El universo entero, como dice
san Pablo, está en gestación. Toda la creación está en camino de convertirse en
una creación renovada, libre de la corrupción y de la muerte, gloriosa.
Mientras tanto, vivimos los dolores de parto: las heridas, luchas y fatigas de
nuestra larga y azarosa historia humana. Nuestro mundo es una criatura en crecimiento,
pese a todo. Y la palabra de Dios es lluvia que alimenta y ayuda a crecer.
Pero esta palabra, que
también podemos comparar a una semilla, necesita un terreno fecundo para brotar
y convertirse en planta viva. Ese terreno es nuestra libertad. Jesús lo explica
con enorme claridad valiéndose de una parábola, la del sembrador.
¿Quiénes somos nosotros
en esta parábola? Somos la tierra que acoge la voz de Dios. ¿Cómo la acogemos?

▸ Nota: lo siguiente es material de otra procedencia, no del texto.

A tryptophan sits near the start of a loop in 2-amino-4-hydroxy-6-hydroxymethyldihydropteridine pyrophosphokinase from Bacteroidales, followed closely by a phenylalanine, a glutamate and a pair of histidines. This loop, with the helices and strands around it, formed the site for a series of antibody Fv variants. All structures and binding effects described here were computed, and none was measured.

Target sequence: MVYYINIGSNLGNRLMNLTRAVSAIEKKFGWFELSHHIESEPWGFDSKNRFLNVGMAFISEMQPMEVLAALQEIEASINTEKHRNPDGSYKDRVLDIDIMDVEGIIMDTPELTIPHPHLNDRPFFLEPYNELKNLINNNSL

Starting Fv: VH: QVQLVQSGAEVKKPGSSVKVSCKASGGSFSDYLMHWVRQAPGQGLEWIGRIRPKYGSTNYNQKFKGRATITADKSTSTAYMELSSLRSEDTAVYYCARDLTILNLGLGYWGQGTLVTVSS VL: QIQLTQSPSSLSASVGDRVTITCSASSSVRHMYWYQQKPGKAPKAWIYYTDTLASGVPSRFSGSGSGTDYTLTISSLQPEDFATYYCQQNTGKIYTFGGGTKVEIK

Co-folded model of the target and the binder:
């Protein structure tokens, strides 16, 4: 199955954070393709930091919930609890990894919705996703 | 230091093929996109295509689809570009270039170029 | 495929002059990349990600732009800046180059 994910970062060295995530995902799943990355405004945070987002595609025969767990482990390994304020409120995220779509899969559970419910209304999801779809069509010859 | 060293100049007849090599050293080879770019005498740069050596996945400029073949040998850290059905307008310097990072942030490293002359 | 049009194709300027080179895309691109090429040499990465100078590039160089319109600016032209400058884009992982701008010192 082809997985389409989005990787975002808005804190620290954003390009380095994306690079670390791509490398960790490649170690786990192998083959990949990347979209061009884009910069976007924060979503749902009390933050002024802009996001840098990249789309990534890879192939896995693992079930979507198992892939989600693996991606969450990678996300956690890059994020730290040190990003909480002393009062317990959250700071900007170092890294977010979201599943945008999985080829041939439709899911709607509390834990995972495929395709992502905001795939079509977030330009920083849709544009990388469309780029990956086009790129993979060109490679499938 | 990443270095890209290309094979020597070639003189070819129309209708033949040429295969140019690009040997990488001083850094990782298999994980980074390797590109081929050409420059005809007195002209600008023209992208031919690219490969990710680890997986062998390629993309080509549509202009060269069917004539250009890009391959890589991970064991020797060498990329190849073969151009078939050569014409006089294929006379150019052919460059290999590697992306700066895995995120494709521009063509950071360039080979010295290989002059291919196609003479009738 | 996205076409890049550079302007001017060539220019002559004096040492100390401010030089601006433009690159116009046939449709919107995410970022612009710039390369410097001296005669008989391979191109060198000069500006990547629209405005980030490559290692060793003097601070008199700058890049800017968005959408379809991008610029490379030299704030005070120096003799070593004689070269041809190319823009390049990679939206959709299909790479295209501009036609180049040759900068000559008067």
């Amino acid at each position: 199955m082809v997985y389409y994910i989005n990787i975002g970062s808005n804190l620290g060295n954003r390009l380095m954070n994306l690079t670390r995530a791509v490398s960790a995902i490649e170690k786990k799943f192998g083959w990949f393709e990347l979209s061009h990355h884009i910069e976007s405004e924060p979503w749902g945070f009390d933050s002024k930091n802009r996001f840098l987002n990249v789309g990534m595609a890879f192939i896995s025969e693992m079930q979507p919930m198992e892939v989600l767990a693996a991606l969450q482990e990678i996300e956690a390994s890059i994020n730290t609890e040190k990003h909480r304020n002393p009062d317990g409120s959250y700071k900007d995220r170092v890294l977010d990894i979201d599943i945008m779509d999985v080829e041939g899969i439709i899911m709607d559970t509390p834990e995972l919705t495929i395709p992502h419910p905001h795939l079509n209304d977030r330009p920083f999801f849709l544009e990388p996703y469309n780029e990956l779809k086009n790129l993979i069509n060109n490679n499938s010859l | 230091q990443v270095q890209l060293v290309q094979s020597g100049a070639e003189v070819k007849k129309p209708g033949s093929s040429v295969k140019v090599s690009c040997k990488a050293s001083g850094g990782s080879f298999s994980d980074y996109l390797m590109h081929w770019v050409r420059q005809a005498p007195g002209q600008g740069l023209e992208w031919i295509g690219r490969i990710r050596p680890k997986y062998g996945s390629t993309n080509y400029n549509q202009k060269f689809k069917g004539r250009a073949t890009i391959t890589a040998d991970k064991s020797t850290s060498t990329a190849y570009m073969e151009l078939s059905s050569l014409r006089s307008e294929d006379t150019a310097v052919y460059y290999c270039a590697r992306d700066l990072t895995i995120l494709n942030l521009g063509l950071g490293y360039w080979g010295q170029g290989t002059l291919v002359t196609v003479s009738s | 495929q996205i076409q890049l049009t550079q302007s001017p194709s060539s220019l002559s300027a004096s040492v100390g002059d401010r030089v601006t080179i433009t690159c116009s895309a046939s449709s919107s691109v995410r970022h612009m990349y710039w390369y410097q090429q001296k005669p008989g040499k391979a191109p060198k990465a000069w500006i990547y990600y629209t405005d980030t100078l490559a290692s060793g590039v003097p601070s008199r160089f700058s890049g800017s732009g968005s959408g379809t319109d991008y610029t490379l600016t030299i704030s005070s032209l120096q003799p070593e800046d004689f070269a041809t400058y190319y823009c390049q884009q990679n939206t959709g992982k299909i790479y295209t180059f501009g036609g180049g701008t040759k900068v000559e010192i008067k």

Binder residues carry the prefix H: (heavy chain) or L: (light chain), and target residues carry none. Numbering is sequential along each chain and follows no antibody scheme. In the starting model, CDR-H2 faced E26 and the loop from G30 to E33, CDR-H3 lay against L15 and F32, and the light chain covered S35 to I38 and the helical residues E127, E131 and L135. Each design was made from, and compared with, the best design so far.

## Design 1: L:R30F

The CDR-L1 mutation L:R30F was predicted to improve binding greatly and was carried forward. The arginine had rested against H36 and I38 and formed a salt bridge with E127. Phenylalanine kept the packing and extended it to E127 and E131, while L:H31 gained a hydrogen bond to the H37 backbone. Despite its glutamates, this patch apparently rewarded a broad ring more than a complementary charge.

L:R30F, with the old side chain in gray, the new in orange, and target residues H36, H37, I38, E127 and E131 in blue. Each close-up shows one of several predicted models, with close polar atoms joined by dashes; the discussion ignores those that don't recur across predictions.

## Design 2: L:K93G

Jesús nos presenta varias actitudes. Están los que no escuchan ni entienden,
viven dormidos y ensordecidos por el ruido del mundo; en ellos la palabra cae
sobre camino trillado y es comida por los pájaros. Están los inconstantes: se
entusiasman de pronto, e igual de pronto se desaniman y abandonan. No hay
solidez en ellos y la palabra no puede cuajar. Están los que valoran la palabra…
pero tienen otras prioridades. Trabajo, familia, dinero, afanes u obsesiones,
lo que sea que les roba tiempo y energía y les impide acoger a Dios. Y
finalmente están los que acogen la palabra como agua buena, la interiorizan, la
hacen carne de su carne y se dejan transformar por ella: son las semillas
fecundas que crecen y dan fruto. Son las personas que se atreven a cambiar de
vida y pasan a ser colaboradores de Dios, mensajeros suyos, y generan vida a su
alrededor.
Jesús llama la atención
de los suyos. ¡Qué afortunados son, por poder ver y oírle a él, en persona! ¿Son
conscientes de ello? Muchos de nosotros querríamos saltar en el tiempo para
presenciar lo que los apóstoles vieron y poder saludar a Jesús cara a cara.
Quizás si Jesús viniera hoy seríamos reticentes a su novedad y tal vez lo
rechazaríamos, o lo escucharíamos con cierta admiración, pero sin deseos de
comprometernos. No seríamos mucho
mejores que aquellos fariseos o aquellos vecinos escépticos de Cafarnaúm… ¿Nos
dejaríamos interpelar de verdad por sus palabras?
La respuesta la tenemos
en nuestras parroquias. Jesús sigue sembrando su palabra, hoy, a través de los
sacerdotes que nos hablan, a través de formadores, catequistas, misioneros,
incluso de amigos y familiares que nos dan testimonio. Quien se deja llamar por
Jesús, hoy, sin verlo como lo vieron sus discípulos, también entonces hubiera
sido buena tierra para la semilla. Quien hoy se endurece y no se deja penetrar
por la palabra que nos llega a través de otros mediadores, hubiera sido lo que
es ahora: roca dura, zarzal o camino pedregoso donde la semilla no puede
brotar. ¡Que esta lectura nos haga meditar a fondo en nuestra actitud!
Hoy el domingo coincide
con la festividad de la Virgen del Carmen. Si alguien acogió la palabra como
tierra fecunda esta fue María de Nazaret. Ella fue campo fértil, jardín de la
palabra hecha carne. Ella es nuestro mejor ejemplo a seguir, como el faro que
guía a los marineros a buen puerto en medio de las tormentas. Para ser
seguidores de Jesús no hacen falta grandes hazañas, sólo mucho amor, y
disposición a darlo todo. Desde un hogar, en silencio y con discreción, como
María, podemos ser espiga muy fecunda y esparcir vida y alegría alrededor.